The post was about how gambling can mask other things that are going on in our lives – how we gamble (and indulge in other addictions) to block out pain from our past and in some cases, our present.  Stuff that perhaps we should be dealing with and are failing to do so.

A swan sleeping
Avoiding problems?

As a recovering compulsive gambler, I have heard lots of people’s stories.  People dealing with illness, either their own or that of a loved one.  Others still dealing with the grief of losing someone close to them.  I have heard of gambling as a way of not looking at problems in a marriage – some of which borders on, or is, actual abuse.  Then of course, there is the pain that long-term gambling can bring in its wake issues like debt, bankruptcy, divorce, homelessness and prison.

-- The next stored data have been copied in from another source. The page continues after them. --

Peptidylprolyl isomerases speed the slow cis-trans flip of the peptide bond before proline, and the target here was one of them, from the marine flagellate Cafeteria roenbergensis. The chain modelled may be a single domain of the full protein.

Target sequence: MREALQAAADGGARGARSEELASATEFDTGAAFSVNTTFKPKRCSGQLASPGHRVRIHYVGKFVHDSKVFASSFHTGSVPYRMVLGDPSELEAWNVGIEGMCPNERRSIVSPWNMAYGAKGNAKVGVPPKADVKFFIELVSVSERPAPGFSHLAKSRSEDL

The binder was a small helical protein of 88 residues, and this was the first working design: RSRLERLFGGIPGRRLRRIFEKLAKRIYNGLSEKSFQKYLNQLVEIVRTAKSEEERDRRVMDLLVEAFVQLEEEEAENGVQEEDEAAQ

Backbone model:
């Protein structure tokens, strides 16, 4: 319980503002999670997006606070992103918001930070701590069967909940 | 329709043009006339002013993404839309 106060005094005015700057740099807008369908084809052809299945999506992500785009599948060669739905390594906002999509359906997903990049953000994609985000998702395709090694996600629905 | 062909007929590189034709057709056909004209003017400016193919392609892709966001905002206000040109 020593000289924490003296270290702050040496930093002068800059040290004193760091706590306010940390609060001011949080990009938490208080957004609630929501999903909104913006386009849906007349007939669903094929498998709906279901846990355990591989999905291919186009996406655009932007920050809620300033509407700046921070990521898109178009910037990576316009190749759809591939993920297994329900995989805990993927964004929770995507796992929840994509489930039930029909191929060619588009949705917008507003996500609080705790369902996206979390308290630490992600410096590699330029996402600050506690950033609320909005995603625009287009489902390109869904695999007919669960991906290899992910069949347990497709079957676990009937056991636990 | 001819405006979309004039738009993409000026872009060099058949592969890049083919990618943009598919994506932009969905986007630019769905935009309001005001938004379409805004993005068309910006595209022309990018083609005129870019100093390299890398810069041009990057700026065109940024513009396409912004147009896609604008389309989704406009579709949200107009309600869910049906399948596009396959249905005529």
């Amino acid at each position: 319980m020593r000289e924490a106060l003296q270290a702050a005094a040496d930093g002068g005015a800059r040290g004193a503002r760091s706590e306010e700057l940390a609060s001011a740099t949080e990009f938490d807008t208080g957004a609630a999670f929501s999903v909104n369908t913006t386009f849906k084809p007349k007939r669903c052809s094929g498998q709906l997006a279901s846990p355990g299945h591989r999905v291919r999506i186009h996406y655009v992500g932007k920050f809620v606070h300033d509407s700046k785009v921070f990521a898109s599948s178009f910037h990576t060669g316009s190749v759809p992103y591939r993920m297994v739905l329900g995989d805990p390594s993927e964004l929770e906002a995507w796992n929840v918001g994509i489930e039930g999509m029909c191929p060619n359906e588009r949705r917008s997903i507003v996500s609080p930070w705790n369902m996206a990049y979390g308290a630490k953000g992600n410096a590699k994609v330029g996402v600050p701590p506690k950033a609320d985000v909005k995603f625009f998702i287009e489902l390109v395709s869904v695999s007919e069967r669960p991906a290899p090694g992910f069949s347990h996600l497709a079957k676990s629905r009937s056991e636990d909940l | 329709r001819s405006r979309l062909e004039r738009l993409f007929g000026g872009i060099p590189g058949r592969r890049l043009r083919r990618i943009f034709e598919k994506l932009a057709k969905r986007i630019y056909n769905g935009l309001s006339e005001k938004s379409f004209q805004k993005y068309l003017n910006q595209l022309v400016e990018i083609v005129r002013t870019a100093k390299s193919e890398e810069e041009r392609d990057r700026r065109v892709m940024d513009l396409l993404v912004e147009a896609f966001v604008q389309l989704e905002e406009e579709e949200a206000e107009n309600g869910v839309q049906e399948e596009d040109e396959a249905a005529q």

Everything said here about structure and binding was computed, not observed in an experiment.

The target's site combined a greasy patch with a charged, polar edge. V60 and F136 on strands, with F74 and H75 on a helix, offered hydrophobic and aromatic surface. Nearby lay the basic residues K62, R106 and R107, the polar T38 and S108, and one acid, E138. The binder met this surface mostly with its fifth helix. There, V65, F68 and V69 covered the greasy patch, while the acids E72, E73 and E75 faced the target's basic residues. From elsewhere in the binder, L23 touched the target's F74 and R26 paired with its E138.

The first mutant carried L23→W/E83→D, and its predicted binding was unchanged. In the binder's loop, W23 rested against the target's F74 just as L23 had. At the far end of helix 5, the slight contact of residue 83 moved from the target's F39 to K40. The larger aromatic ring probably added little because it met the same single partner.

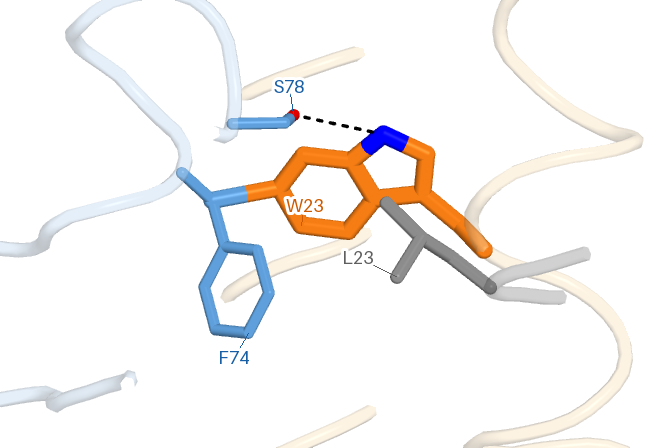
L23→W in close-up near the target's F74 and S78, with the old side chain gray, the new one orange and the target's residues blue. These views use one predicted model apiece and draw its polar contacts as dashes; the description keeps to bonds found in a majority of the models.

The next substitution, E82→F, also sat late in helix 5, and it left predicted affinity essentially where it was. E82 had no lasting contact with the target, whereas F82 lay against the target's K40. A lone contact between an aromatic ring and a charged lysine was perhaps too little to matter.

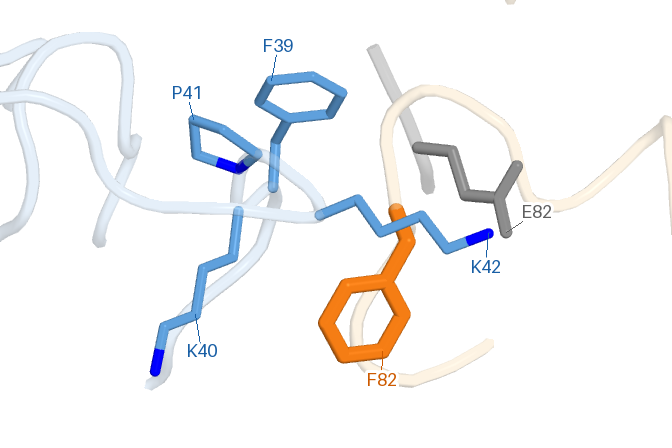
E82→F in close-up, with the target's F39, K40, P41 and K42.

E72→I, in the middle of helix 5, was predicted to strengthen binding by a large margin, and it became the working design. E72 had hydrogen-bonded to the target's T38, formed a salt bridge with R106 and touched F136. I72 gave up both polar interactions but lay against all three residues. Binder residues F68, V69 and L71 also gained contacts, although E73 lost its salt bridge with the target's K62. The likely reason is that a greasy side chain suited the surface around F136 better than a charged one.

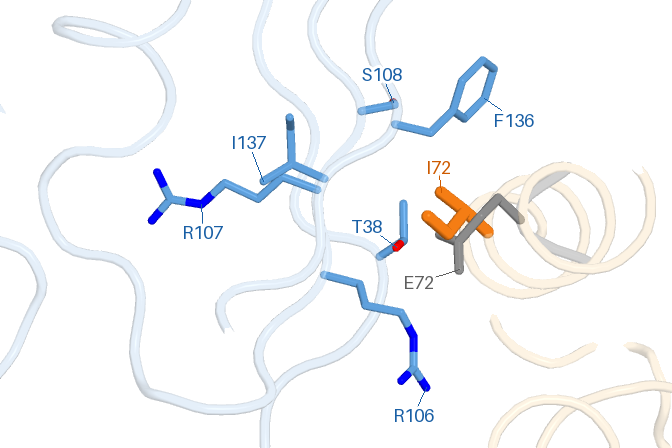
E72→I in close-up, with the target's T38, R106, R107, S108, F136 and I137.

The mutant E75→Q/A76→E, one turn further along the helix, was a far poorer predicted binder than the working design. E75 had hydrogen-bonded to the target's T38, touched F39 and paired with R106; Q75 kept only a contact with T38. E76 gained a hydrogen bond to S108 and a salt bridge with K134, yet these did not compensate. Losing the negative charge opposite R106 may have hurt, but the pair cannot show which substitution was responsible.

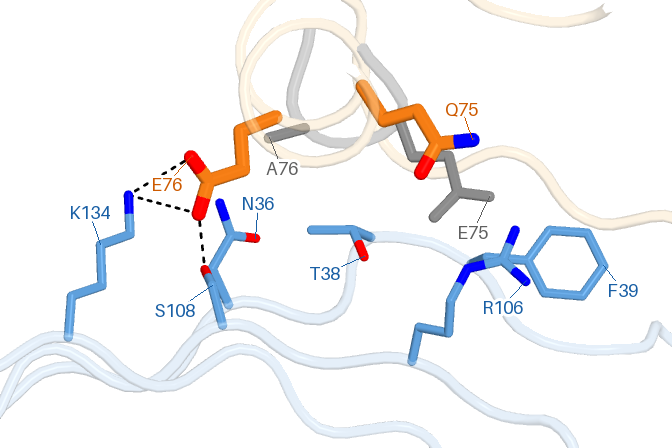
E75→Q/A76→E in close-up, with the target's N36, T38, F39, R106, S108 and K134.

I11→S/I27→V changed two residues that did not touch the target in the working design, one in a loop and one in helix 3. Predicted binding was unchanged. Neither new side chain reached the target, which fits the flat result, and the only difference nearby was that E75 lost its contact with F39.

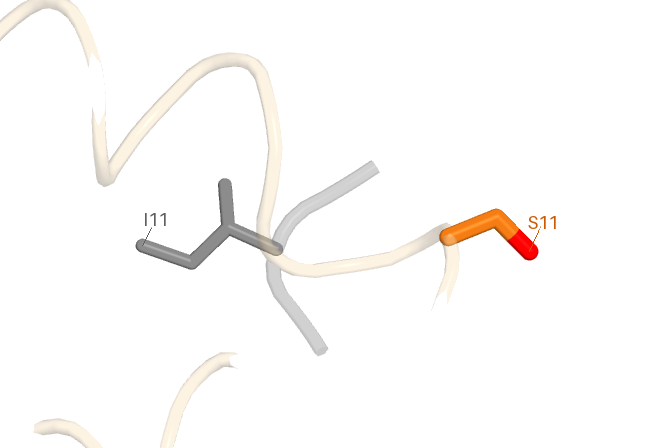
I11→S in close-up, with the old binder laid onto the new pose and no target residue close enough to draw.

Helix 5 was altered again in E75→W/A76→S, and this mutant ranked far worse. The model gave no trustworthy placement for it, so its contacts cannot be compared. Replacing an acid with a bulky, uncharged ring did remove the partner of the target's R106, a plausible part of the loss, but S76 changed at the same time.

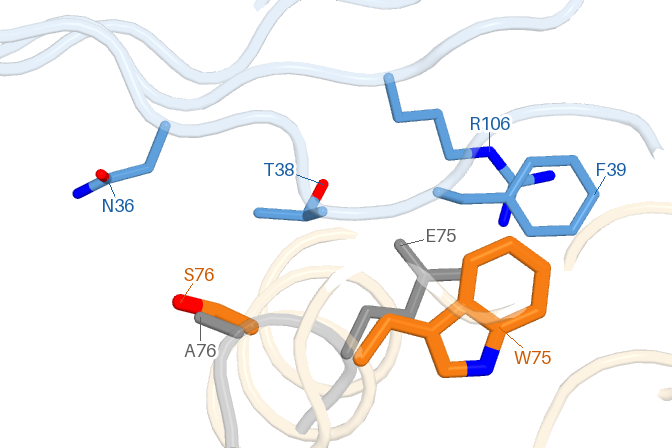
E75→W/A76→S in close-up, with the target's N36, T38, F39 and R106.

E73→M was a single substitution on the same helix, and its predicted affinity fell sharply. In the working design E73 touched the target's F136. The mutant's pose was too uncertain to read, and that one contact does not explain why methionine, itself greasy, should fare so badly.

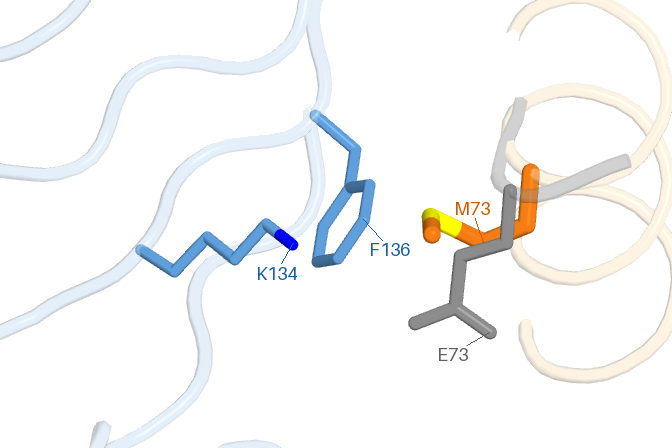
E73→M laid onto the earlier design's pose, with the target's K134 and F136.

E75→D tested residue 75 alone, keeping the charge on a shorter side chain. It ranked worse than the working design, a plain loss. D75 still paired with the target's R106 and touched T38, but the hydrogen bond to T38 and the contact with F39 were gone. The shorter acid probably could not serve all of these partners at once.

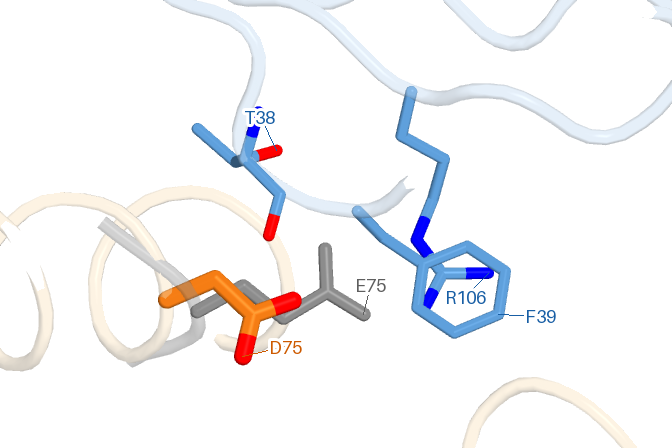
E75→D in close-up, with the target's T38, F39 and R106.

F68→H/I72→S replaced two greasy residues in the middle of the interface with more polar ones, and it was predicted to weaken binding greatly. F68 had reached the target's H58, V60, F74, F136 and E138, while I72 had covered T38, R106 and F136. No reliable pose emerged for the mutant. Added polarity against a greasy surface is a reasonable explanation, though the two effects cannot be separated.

So, in deciding that I didn’t want to write about my 12-year-old self, I think it was about not wanting to take myself back there.  I started this blog in order to talk about the benefits of stopping gambling.  Perhaps I was naïve, but I didn’t realise how much I might have to share about myself. 

I am an expert on me.  Part of my self-esteem problem manifests in worrying about what people think of me, especially when I am talking about something where I might be seen as an expert.  I am on safe ground when I talk about my own experience – that is my reality which others can’t argue with.

Man with beard near dummy

I don’t know what drove other people into the clutches of having a gambling problem.  I hear people’s stories but I also wonder what is “not being said,” similar perhaps to the stuff that I find so hard to put on paper.

I’m told, in the recovery rooms, that it is possible to be a dry gambler – in the same way as it is possible to be a dry drunk; someone who has stopped drinking but still thinks and acts like an alcoholic in all other ways.  I think we all go through that stage.  I am not sure I have totally left it.  Nowadays I think of myself as a non-gambler. 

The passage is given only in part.